Rappelant que le droit international humanitaire interdit à une puissance occupante d'appliquer ses lois pénales sur un territoire occupé, la Commissaire appelle à la fin de toutes les poursuites pénales fondées sur l'utilisation abusive des lois russes de lutte contre l'extrémisme et le terrorisme, ou sur d'autres accusations également fallacieuses, visant de nombreux Tatars de Crimée en Crimée. Elle appelle en outre à ce que toutes les personnes détenues en Crimée et les détenus de Crimée placés dans des centres de détention en Russie soient traitées de façon humaine. « Les mécanismes internationaux de suivi des droits humains et les organisations humanitaires devraient pouvoir accéder librement et en toute sécurité à tous les détenus, y compris les Tatars de Crimée », a déclaré la Commissaire, ajoutant que « les transferts de détenus de la Crimée vers des centres de détention en Russie - une pratique contraire au droit international humanitaire - devraient cesser immédiatement ».

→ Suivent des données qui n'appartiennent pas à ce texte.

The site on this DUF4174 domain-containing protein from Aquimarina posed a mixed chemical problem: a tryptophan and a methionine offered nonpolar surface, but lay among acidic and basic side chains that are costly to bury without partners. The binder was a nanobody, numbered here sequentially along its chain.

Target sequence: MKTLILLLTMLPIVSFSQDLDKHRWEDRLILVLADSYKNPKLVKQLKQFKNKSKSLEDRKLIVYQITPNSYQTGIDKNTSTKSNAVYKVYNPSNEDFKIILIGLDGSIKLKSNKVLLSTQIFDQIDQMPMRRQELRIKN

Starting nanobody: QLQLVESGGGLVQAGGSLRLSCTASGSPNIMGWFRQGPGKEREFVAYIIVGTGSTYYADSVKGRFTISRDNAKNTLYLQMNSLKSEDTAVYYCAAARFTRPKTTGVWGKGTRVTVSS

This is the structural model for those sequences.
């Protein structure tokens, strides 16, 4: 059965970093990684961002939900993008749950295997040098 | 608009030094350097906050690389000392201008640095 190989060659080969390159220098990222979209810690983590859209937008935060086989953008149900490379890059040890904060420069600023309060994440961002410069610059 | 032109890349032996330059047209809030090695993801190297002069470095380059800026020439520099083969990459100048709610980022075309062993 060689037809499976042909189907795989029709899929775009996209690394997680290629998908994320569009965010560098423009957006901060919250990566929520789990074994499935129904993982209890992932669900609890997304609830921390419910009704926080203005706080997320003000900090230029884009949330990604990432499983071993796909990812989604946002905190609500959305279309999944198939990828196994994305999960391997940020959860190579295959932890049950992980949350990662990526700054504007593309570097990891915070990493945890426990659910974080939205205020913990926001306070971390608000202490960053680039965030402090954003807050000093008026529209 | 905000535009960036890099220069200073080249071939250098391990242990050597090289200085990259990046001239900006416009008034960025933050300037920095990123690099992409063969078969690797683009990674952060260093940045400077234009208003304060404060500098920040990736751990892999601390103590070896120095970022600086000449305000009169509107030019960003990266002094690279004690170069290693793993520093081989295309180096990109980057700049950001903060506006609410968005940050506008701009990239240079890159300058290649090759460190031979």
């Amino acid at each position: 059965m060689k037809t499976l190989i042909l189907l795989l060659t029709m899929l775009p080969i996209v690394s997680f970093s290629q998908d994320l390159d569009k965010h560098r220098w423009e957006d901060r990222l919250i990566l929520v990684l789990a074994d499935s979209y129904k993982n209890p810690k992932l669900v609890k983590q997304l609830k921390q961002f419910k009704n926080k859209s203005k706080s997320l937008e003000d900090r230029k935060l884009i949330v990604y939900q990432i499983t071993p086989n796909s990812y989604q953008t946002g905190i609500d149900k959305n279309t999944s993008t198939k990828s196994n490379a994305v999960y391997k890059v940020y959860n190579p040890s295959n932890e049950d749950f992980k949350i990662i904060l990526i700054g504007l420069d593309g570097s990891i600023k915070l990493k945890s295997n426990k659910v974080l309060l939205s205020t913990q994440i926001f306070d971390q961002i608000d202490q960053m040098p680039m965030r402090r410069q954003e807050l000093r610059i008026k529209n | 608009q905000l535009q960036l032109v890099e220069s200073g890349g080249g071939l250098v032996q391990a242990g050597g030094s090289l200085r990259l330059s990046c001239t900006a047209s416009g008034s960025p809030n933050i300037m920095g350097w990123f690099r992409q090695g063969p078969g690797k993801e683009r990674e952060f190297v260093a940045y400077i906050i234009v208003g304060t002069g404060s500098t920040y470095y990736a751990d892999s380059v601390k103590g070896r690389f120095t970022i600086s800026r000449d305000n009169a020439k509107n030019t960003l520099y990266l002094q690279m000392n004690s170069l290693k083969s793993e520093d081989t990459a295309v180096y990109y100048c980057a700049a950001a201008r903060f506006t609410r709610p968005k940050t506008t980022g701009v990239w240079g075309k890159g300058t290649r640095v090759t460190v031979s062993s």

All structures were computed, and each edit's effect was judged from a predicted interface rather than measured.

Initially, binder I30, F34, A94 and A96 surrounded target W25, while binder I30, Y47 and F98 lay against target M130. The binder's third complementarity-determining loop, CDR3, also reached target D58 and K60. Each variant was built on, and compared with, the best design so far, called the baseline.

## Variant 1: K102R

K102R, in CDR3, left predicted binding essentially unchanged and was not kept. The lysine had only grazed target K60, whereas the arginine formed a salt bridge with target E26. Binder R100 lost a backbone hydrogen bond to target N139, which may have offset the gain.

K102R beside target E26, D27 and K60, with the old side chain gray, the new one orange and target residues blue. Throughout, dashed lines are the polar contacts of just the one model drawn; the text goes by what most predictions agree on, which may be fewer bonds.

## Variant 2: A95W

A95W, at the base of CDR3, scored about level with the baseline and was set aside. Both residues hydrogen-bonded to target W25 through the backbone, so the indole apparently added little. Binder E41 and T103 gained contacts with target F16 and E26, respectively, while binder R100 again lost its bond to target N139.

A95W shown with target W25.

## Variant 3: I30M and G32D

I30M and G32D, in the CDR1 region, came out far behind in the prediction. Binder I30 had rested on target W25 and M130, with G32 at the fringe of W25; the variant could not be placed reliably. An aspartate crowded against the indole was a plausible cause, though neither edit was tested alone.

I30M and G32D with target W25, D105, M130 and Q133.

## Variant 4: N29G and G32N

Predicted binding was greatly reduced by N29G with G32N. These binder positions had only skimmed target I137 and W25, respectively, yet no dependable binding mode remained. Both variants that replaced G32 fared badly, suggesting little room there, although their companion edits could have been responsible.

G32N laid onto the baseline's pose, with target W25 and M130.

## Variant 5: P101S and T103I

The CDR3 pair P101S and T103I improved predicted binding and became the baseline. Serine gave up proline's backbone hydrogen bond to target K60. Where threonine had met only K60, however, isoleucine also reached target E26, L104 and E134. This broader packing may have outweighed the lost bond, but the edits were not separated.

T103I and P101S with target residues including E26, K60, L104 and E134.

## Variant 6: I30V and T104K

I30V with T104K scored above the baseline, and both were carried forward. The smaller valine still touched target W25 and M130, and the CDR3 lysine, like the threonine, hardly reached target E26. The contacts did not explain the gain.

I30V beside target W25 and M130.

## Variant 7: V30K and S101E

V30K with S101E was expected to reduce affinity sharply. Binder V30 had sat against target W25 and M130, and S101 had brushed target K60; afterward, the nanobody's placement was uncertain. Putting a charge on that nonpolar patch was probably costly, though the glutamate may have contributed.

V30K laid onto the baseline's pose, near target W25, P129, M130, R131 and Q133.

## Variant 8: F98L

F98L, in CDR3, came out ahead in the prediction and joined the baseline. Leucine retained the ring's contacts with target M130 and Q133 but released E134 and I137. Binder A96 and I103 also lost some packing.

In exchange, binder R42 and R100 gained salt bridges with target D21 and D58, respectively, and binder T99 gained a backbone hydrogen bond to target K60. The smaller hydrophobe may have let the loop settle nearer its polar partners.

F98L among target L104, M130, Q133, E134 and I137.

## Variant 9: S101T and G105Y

La Commissaire souligne que les avocats tatars de Crimée et les avocats qui représentent des Tatars de Crimée devraient être autorisés à exercer leurs activités sans subir d'intimidation, de harcèlement ou d'entrave. Tous les Tatars de Crimée, y compris les défenseurs des droits humains, les militants et les journalistes, devraient jouir de leur liberté de réunion et d'expression sans crainte de représailles. Ils devraient également pouvoir pratiquer leur religion en public ou en privé, recevoir un enseignement en langue tatare de Crimée et préserver leur patrimoine culturel. La liberté des médias ayant été fortement restreinte par les autorités occupantes russes en Crimée, la Commissaire encourage les autorités ukrainiennes à veiller à ce que les chaînes de télévision et les stations de radio tatares de Crimée qui restent actives en Ukraine bénéficient d'un soutien adéquat et durable pour continuer à émettre dans l'intérêt des Tatars de Crimée.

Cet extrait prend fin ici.